Improve algorithm execution time

Question

I am working on Data mining project and I've chosen Apriori algorithm for Association rules task. Briefly saying I am not satisfied with execution time the way I've implemented it. I will describe just problematic part of my code.

I have two Lists of lists.

List<List<int>> one;

List<List<int>> two;

I've to iterate through elements of list one and check if one[i] is subset of two[j]

foreach(List<int> items in one)
{

    foreach(List<int> items2 in two)
    {

        if(items2.ContainsSetOf(items1))
        {
            //do something
        }
}

I was thinking if there are way to reduce execution time for such apporoach. (Parallel execution, using dictionaries, etc)

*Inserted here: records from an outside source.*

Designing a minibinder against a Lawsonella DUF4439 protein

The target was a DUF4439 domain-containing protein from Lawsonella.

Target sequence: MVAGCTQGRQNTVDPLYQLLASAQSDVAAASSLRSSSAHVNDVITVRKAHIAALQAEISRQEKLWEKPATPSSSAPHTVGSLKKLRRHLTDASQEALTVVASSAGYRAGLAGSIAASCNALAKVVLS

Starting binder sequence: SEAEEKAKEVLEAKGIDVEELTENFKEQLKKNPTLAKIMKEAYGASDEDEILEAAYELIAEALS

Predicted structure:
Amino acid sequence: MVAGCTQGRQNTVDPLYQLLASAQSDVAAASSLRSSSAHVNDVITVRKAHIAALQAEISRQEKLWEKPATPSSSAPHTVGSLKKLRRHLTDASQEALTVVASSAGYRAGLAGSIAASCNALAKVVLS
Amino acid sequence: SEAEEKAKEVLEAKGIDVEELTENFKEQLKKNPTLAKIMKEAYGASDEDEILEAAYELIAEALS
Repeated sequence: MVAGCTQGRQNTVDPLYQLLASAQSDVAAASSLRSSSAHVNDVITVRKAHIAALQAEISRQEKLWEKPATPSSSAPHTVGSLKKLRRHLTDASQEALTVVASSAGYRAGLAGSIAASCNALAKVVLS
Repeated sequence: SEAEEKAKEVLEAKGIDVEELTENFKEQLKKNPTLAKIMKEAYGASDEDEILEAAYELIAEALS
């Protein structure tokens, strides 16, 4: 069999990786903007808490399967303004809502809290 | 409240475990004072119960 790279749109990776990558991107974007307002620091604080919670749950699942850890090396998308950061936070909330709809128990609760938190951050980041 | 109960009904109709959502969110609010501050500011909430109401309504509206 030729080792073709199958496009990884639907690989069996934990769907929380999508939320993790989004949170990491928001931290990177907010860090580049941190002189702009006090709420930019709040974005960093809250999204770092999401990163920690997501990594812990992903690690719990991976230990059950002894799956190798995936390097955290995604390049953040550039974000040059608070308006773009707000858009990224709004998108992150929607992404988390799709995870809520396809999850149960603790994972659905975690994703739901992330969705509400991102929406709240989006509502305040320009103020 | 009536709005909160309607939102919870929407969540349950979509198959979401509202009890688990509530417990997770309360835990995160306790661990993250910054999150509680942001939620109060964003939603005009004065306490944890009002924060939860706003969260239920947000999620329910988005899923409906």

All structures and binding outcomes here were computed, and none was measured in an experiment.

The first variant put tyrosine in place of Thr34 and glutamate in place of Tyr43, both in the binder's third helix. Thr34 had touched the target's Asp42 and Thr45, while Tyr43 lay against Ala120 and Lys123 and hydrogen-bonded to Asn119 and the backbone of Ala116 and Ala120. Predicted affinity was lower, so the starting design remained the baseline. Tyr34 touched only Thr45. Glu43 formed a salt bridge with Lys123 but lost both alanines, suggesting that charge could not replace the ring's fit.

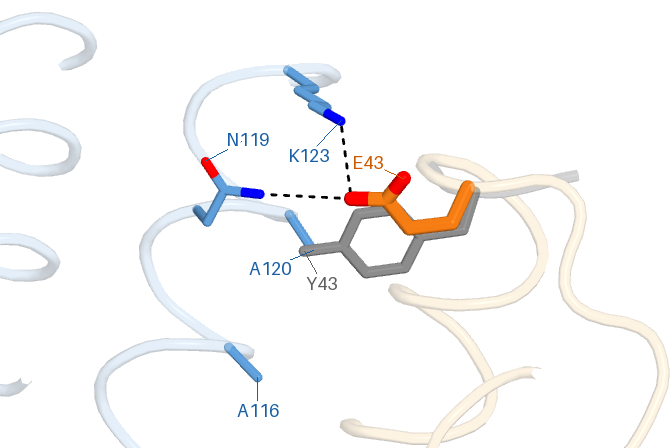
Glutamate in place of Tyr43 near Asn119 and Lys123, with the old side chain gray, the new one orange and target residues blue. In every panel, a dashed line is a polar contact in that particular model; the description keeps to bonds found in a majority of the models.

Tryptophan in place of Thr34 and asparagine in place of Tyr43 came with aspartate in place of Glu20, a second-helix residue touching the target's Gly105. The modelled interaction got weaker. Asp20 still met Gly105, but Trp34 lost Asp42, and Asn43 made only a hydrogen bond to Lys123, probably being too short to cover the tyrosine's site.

Do you guys have any idea how it's possible to reduce it?

Thanks!

Answer 1

Make them lists of sets, and use set operations to find if a set of subset of another.

Example

HashSet<int> set1 = new HashSet<int>();
set1.Add(1);
set1.Add(2);

HashSet<int> set2 = new HashSet<int>();
set2.Add(1);
set2.Add(2);
set2.Add(3);

List<HashSet<int>> one = new List<HashSet<int>>();
one.add(set1);
one.add(set2);

List<HashSet<int>> two = new List<HashSet<int>>();
two.add(set1);
two.add(set2);

foreach(Set<int> setA in one) {
    foreach(Set<int> setB in two) {
        if(setA.IsSubsetOf(setB)) {
            // do something
        }
    }
}

Answer 2

C# code snippet

var dict = new Dictionary<int, HashSet<List<int>>>();

foreach (List<int> list2 in two) {
   foreach (int i in list2) {
      if(dict.ContainsKey(i) == FALSE) {
         //create empty HashSet dict[i]
         dict.Add(i, new HashSet<List<int>>());
      }
      //add reference to list2 to the HashSet dict[i]
      dict[i].Add(list2); 
   }
}

foreach (List<int> list1 in one) {
   HashSet<List<int>> listsInTwoContainingList1 = null;
   foreach (int i in list1) {
      if (listsInTwoContainingList1 == null) {
         listsInTwoContainingList1 = new HashSet<List<int>>(dict[i]);
      } else {
         listsInTwoContainingList1.IntersectWith(dict[i]);
      }
      if(listsInTwoContainingList1.Count == 0) {   //optimization :p
         break;
      }
   }
   foreach (List<int> list2 in listsInTwoContainingList1) {
      //list2 contains list1
      //do something
   }   
}

Example

L2= {
L2a = {10, 20, 30, 40}
L2b = {30, 40, 50, 60}
L2c = {10, 25, 30, 40}
}

L1 = {
L1a = {10, 30, 40}
L1b = {30, 25, 50}
}

After the first part of the code:

dict[10] = {L2a, L2c}
dict[20] = {L2a}
dict[25] = {L2c}
dict[30] = {L2a, L2b, L2c}
dict[40] = {L2a, L2b, L2c}
dict[50] = {L2c}
dict[60] = {L2c}

In the second part of the code:

L1a: dict[10] n dict[30] n dict[40] = {L2a, L2c}
L1b: dict[30] n dict[25] n dict[50] = { }

So L1a is included in L2a and L2c, but L1b in none.

Complexity

Now regarding the algorithm complexity, suppose L1 has n1 elements, L2 has n2 elements, the average number of elements of the sublists of L1 is m1 and the average number of elements of the sublists of L2 is m2. Then:

• the original solution is: O(n1 x n2 x m1 x m2), if the containsSetOf method does a nested loop, or, at best, O(n1 x n2 x (m1 + m2)), if it uses a HashSet. Is7aq's solution is also O(n1 x n2 x (m1 + m2)).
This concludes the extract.